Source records
--- START ---

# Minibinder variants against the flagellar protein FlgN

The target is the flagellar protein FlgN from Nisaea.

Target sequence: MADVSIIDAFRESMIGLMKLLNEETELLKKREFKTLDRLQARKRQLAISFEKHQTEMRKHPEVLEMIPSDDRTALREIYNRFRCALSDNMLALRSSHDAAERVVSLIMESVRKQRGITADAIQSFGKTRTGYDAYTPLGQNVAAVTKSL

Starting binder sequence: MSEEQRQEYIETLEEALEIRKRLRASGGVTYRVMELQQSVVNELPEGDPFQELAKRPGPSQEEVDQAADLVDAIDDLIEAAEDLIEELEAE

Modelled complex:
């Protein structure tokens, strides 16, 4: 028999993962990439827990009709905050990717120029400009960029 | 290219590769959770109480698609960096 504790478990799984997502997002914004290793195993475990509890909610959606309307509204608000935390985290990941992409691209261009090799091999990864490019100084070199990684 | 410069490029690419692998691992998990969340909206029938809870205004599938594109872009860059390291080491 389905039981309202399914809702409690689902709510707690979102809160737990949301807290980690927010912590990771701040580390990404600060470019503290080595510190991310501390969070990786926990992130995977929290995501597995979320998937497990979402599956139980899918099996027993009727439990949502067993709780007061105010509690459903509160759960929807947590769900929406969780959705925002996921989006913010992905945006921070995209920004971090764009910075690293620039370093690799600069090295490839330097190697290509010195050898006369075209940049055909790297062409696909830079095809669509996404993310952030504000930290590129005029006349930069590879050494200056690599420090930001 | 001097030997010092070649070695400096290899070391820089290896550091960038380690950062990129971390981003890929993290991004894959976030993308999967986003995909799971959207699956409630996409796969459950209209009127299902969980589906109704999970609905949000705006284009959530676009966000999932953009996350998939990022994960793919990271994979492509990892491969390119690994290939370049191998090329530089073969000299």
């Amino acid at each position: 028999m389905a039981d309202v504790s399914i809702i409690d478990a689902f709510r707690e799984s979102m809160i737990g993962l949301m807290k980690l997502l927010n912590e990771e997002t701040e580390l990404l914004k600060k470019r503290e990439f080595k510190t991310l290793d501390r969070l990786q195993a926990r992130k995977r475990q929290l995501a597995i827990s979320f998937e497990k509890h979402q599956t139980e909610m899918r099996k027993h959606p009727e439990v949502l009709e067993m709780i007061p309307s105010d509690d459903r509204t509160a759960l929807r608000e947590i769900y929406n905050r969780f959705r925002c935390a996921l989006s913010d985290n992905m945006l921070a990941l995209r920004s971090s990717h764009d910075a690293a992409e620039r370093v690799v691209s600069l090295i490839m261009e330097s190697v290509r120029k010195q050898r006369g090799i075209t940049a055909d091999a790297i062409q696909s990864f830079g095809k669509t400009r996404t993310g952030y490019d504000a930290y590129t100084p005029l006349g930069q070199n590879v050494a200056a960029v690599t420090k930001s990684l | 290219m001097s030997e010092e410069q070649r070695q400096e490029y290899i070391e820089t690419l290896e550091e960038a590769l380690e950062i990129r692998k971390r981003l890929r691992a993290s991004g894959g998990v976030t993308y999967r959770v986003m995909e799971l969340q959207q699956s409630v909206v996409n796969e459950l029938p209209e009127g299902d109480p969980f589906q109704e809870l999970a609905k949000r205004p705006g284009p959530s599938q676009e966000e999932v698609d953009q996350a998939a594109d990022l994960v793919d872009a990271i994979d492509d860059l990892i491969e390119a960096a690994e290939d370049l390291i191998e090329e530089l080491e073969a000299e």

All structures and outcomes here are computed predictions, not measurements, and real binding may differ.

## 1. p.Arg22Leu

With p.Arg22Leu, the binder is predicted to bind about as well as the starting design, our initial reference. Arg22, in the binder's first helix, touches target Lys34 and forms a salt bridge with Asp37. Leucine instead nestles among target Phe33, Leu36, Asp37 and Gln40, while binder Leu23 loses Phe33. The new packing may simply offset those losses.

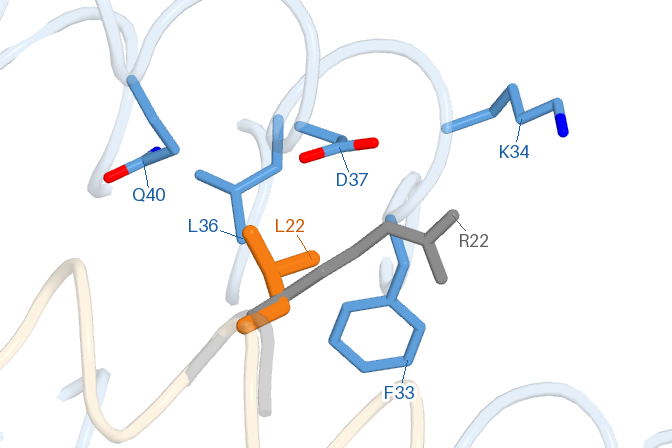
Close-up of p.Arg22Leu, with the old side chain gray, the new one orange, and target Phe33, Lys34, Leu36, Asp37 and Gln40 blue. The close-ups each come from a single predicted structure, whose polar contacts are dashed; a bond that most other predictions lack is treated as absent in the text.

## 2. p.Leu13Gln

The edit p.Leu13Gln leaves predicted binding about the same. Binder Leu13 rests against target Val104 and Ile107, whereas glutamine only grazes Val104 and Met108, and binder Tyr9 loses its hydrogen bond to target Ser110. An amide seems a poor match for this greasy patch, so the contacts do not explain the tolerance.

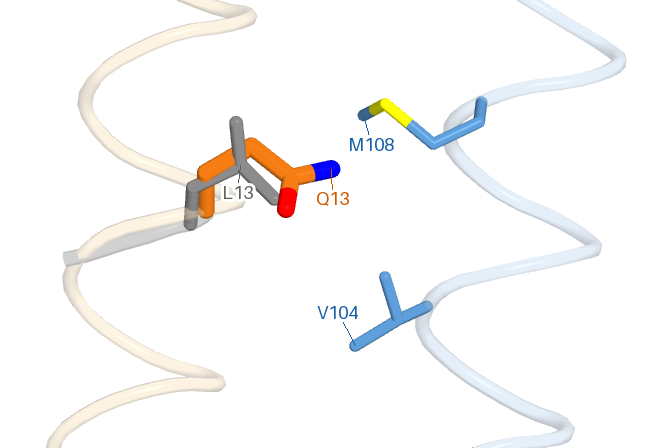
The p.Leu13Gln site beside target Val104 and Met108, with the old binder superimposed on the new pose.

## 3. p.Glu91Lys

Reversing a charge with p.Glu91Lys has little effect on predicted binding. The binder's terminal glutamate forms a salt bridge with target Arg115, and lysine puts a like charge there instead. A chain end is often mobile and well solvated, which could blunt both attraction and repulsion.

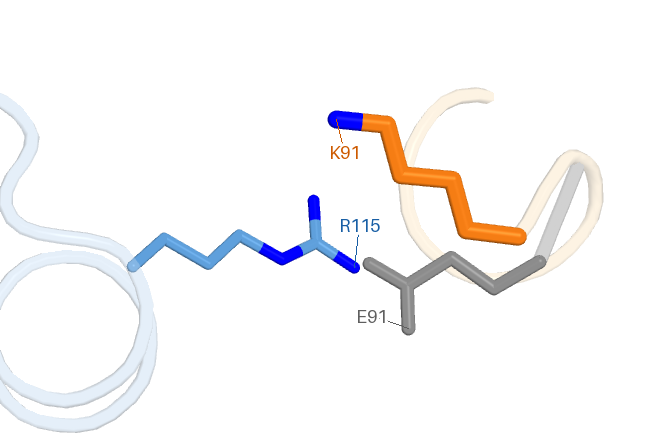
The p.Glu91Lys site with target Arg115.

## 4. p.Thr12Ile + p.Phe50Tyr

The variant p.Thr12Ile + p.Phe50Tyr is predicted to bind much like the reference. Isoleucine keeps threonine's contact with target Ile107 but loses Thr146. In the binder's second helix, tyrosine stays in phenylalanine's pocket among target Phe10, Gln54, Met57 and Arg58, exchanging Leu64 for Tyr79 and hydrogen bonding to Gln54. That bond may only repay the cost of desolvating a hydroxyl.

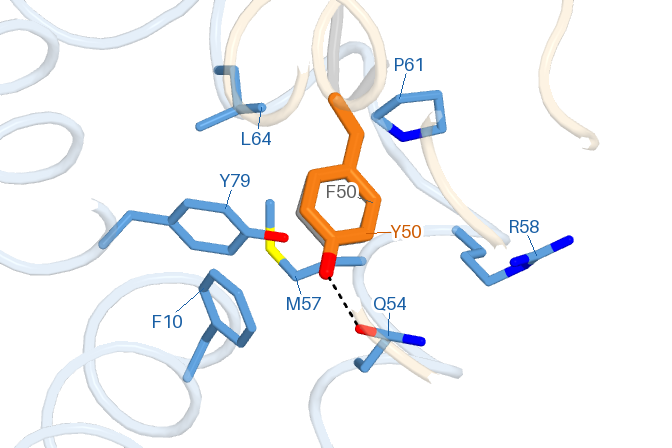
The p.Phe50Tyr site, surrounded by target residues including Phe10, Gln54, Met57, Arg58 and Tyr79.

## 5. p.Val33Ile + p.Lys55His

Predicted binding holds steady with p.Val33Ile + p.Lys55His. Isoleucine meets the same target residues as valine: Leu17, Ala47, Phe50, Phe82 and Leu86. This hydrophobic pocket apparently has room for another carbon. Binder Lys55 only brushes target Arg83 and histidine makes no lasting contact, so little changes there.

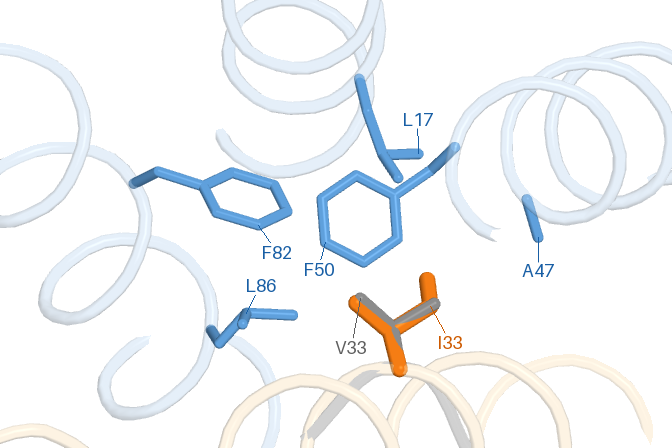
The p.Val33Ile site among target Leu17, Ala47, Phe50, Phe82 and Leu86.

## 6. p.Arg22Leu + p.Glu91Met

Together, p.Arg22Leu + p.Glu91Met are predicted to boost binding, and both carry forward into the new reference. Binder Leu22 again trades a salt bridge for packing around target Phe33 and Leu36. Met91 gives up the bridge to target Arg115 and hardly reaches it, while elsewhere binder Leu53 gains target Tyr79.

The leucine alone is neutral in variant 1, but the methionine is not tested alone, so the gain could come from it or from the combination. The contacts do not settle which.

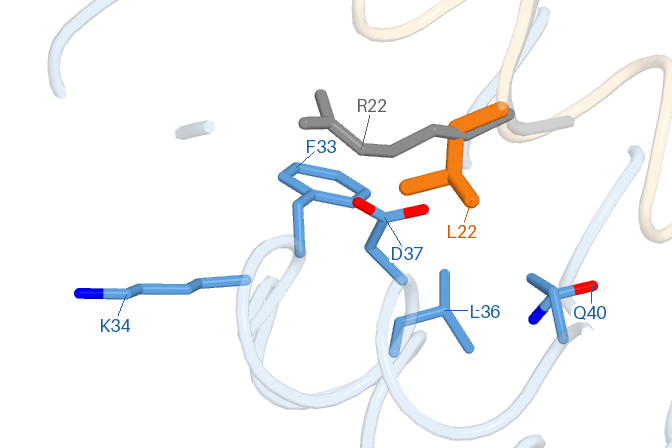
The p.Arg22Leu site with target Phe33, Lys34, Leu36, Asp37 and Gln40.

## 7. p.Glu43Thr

--- END ---

In the records above, find the line with "Close-up of p.Arg22Leu, with" and the line with "## 4. p.Thr12Ile + p.Phe50Tyr", then restate word for word only those two lines and all lines between, omitting pictures.

Result of this task:
Close-up of p.Arg22Leu, with the old side chain gray, the new one orange, and target Phe33, Lys34, Leu36, Asp37 and Gln40 blue. The close-ups each come from a single predicted structure, whose polar contacts are dashed; a bond that most other predictions lack is treated as absent in the text.

## 2. p.Leu13Gln

The edit p.Leu13Gln leaves predicted binding about the same. Binder Leu13 rests against target Val104 and Ile107, whereas glutamine only grazes Val104 and Met108, and binder Tyr9 loses its hydrogen bond to target Ser110. An amide seems a poor match for this greasy patch, so the contacts do not explain the tolerance.

The p.Leu13Gln site beside target Val104 and Met108, with the old binder superimposed on the new pose.

## 3. p.Glu91Lys

Reversing a charge with p.Glu91Lys has little effect on predicted binding. The binder's terminal glutamate forms a salt bridge with target Arg115, and lysine puts a like charge there instead. A chain end is often mobile and well solvated, which could blunt both attraction and repulsion.

The p.Glu91Lys site with target Arg115.

## 4. p.Thr12Ile + p.Phe50Tyr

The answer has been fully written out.